Over the years, the dogs had wandered into the condo one by one. The last dog, Number Six, had appeared only a few months ago, a sick puppy that the dog-rescuer had taken to the vet and then kept with her for weeks until it was well enough to move back into the condo.
The dog-rescuer is no fool. She made sure that the condo manager would allow the dogs to stay there. She dropped by three or four times a week to see if the guard needed any help with the dogs.
Then, one day, without warning, the manager paid someone to take the dogs away - he wouldn't tell the dog-rescuer where.
"You had only to tell me one time and I would have found another place for them," the dog-rescuer told him, but the manager remained adamant. He would only say that they were in a wat where the monks loved dogs.
If you believe him, I have a lovely bridge I'd like to sell you.
About the same time, another dog-rescuer received word that the owner of a golf course in the Bangkok suburbs had ordered his guards to round up the dogs on the course and shoot them that night. Through various contacts, she managed to persuade him to grant the dogs a reprieve for a few days while she searched for homes for them. As I write, she's looking for those homes, but it's hard finding places for more than 30 dogs.

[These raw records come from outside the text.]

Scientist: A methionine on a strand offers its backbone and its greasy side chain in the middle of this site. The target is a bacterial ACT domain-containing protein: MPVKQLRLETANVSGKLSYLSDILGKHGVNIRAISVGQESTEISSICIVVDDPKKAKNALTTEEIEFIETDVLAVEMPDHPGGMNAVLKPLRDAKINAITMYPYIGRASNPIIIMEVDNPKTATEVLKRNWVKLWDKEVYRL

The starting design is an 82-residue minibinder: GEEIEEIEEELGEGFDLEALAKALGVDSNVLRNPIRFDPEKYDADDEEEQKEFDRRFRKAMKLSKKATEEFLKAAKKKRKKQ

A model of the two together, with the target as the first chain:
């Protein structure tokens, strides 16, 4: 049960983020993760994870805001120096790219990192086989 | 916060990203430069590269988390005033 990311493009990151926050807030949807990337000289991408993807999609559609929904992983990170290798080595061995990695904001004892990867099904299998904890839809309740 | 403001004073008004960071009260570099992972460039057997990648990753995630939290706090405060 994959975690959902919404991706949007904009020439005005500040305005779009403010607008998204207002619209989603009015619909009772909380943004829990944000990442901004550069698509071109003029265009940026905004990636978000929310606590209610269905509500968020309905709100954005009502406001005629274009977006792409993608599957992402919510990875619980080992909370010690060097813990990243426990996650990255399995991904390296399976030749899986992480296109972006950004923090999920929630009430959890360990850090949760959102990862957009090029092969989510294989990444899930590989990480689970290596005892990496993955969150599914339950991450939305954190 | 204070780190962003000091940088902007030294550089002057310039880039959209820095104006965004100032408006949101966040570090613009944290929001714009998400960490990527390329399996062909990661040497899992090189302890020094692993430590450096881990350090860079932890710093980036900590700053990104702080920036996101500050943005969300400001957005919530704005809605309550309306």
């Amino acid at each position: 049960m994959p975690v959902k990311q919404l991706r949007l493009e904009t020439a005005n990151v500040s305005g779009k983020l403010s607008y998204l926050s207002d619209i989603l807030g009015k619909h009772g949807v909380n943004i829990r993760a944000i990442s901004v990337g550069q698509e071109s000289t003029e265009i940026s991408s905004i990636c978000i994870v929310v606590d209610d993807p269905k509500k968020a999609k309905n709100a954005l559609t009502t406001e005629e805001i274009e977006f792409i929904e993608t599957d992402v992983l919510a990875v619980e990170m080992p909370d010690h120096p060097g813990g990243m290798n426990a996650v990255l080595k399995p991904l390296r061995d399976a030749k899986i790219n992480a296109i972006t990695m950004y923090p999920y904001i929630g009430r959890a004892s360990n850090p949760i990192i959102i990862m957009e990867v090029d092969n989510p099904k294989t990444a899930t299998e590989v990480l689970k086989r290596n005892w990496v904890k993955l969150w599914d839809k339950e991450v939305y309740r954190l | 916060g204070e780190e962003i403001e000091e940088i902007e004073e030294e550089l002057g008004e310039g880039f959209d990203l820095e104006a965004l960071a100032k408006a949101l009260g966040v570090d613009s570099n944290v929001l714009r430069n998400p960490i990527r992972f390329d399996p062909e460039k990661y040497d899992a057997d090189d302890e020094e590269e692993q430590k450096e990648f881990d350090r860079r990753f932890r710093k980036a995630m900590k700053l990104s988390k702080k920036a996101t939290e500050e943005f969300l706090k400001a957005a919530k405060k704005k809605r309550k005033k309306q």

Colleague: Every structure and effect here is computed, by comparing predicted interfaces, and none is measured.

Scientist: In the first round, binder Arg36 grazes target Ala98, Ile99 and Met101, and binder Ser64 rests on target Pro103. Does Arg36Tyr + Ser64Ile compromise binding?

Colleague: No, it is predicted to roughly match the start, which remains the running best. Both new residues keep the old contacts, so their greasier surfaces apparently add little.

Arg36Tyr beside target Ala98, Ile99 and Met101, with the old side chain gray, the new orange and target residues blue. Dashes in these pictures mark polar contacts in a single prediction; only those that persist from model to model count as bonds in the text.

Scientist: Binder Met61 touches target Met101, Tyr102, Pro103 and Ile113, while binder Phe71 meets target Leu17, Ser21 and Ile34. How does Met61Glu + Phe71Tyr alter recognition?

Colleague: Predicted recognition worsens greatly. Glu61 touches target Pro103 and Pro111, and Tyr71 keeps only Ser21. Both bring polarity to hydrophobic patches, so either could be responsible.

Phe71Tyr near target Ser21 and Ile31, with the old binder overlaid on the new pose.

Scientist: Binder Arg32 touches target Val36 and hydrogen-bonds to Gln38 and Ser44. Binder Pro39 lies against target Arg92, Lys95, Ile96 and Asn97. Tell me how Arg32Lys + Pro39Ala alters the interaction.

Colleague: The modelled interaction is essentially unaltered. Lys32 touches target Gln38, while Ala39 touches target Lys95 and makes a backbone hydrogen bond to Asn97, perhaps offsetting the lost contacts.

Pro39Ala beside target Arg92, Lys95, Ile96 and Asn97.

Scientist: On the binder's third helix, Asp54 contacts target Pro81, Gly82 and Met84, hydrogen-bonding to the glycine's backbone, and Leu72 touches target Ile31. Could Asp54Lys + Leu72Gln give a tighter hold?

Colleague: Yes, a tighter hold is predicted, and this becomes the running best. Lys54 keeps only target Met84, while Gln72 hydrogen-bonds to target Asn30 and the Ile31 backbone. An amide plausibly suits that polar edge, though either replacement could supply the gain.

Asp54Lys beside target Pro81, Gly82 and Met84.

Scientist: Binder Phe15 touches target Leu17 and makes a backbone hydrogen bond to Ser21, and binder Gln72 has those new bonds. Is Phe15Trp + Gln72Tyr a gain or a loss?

Not even is a BMA pound the place for dogs facing a death sentence. Perhaps you're not aware of the conditions there. One woman has sent me a report on the Pravet pound, where conditions are so bad that dogs are left to die from illness and starvation. In one horrible case, dogs, out of sheer hunger, have been forced to eat another dog, although nobody knows if that dog was killed or already dead.
The lady also sent photos she had taken of the conditions at this one pound. She has posted these photos on the Pantip website, and other newspapers have taken up the story.
I doubt that the story will ensure improved conditions at the pound. The government has no will to make a concerted effort to help the dogs. Rumours of corruption fly about, as usual.
When one rescuer takes it upon himself (or herself) to spend their own finances to set up suitable quarters for sick and homeless animals, the new facilities turn into a dumping ground for even more unwanted animals.
Bring dog-lovers and dog-rescuers together, and you're not going to see many results, either. Not only do personalities clash. People are unwilling to make a commitment without ensuring equal distribution of responsibilities and resources.
I could go on, but I think you get the picture. The problem with animals is people.